Crowdsourcing genetic meaning

What will make genetic data truly actionable in those scenarios? Many believe it comes down to a new kind of personal crowdsourcing. After all, we can only understand our own genomes if we understand what's going on in other people's. That context is critical to understanding whether someone has a certain genetic mutation—and the frequency and potential effects of such mutations.

"When you get back your genome it's just a bunch of variance," says Mark Kaganovich, CEO of SolveBio, a genomic reporting service for researchers, who also holds a PhD in genomics from Stanford. "The whole purpose is to understand whether you have something that will cause a disease."

Small wonder, then, why discussion forums are overflowing with people chatting about their test results. Crowdsourced discussions, in addition to information from health databases and other sources on the Web, let patients ask better questions of physicians and empower themselves to monitor their own care. Sometimes this causes disagreements. In other cases, patients catch something their physicians miss. "Physicians are in a complicated situation right now," says Kaganovich, adding that it's virtually impossible for the medical community to track genetic information.

Scaling up on storage and security

While crowdsourcing of genetic information is evolving to meet the demands of consumer genetic data, the enterprise storage and security requirements are also starting to emerge. Companies from Google to startups such as SolveBio and DNAStack are stepping in to help organize and store health data. The enterprise technology challenge is complex because genetics research occurs at countless institutions around the world. If medical science is going to start using this information to help people, data integration is imperative.

SolveBio wants to index structured data (such as basic genetic information or health metrics) and unstructured data (such as independent observations or images). That information won't necessarily generate an answer immediately, but that's not the point. Even if the information seems inconclusive now, Kaganovich says there could be better data in a year and it's important to put that new information at professionals' and patients' fingertips.

Marc Fiume, CEO of DNAStack, wants to integrate all these information repositories securely and says the world's genetic information should be organized "a lot more like the Internet" is built—as a federated structure.

Toward privacy-smart APIs

To stay in compliance with government regulations and to protect privacy when collaborating, organizations strip out personally identifiable information from patients' health data.

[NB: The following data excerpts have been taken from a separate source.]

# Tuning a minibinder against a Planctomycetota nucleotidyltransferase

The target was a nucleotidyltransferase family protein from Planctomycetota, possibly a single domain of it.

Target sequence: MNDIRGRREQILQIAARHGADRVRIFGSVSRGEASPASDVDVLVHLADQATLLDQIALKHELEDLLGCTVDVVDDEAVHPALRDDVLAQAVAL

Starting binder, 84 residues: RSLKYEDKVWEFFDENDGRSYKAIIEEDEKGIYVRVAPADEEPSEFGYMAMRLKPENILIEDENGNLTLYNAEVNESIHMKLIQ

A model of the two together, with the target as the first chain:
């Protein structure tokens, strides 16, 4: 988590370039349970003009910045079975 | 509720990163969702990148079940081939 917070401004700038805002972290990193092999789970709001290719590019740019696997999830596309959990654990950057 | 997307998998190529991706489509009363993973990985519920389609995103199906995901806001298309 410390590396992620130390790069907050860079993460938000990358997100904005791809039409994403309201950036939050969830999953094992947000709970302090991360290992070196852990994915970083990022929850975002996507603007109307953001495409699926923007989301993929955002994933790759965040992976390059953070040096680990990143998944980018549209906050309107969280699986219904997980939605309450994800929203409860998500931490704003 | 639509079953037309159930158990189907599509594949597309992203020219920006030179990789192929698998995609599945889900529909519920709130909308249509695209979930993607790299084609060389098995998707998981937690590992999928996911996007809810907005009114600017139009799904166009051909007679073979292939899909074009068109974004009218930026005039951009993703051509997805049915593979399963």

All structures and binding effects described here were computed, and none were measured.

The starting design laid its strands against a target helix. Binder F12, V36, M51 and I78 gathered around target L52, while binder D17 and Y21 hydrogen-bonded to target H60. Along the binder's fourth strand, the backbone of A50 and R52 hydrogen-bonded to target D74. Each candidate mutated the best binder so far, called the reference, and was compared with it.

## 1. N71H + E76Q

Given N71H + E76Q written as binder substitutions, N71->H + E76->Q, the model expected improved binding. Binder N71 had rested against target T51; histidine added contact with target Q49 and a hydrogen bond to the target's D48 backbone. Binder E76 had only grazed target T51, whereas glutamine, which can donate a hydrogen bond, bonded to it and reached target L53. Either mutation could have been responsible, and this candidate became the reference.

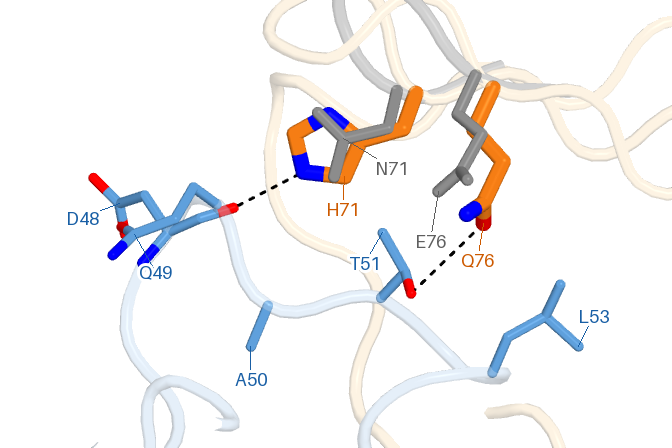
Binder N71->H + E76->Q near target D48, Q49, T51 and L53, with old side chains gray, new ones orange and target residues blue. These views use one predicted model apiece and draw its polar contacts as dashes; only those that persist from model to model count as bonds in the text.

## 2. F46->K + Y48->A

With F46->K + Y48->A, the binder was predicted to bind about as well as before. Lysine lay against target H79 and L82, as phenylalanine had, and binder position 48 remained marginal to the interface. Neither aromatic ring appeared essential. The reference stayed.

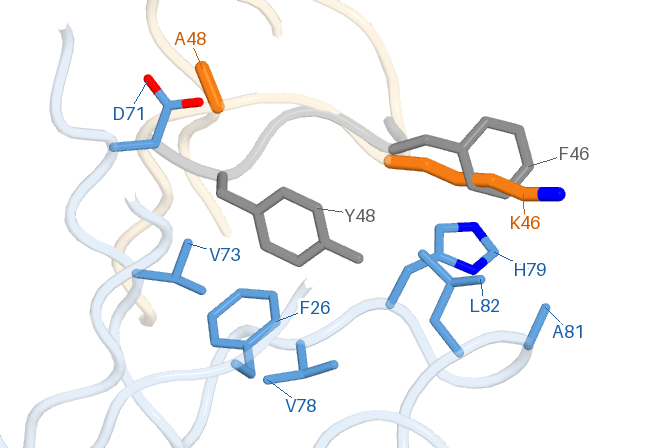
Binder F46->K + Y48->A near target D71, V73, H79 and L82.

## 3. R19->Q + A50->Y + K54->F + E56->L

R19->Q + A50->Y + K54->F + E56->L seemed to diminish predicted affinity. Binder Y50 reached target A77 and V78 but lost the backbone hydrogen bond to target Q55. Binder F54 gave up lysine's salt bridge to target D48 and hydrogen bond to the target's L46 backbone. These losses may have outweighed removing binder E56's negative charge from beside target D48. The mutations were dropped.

But anonymizing information to protect privacy gets tricky: A genetic sequence is both health data and personally identifiable information. Today, when one organization queries another, it simply asks, "Do you have someone with X condition?" The queried institution replies yes or no, and then must follow through in compliance with government restrictions. But Fiume envisions a system where institutions deploy "privacy-aware APIs" to find people with very specific genetic sequences to understand patients.

Using genetics to do their targeting, doctors may soon be able to find the very best donor for a bone marrow transplant. If a patient has a rare genetic disorder, doctors could query for the other closest patients with such a disorder. But Fiume says such matchmaking algorithms are still in the future. Like most digital trends today, the system relies on people trusting institutions with sensitive information. As testing becomes easier, and results become clearer, for-profit companies and hackers will have an interest in getting hold of people's genomic information.

"There was somewhat of a leap of faith," Maver says of using 23andMe. But in the end, "I trust 23andMe for the same reason that I trust any data company. Their business model depends on being good stewards of the data we entrust to them."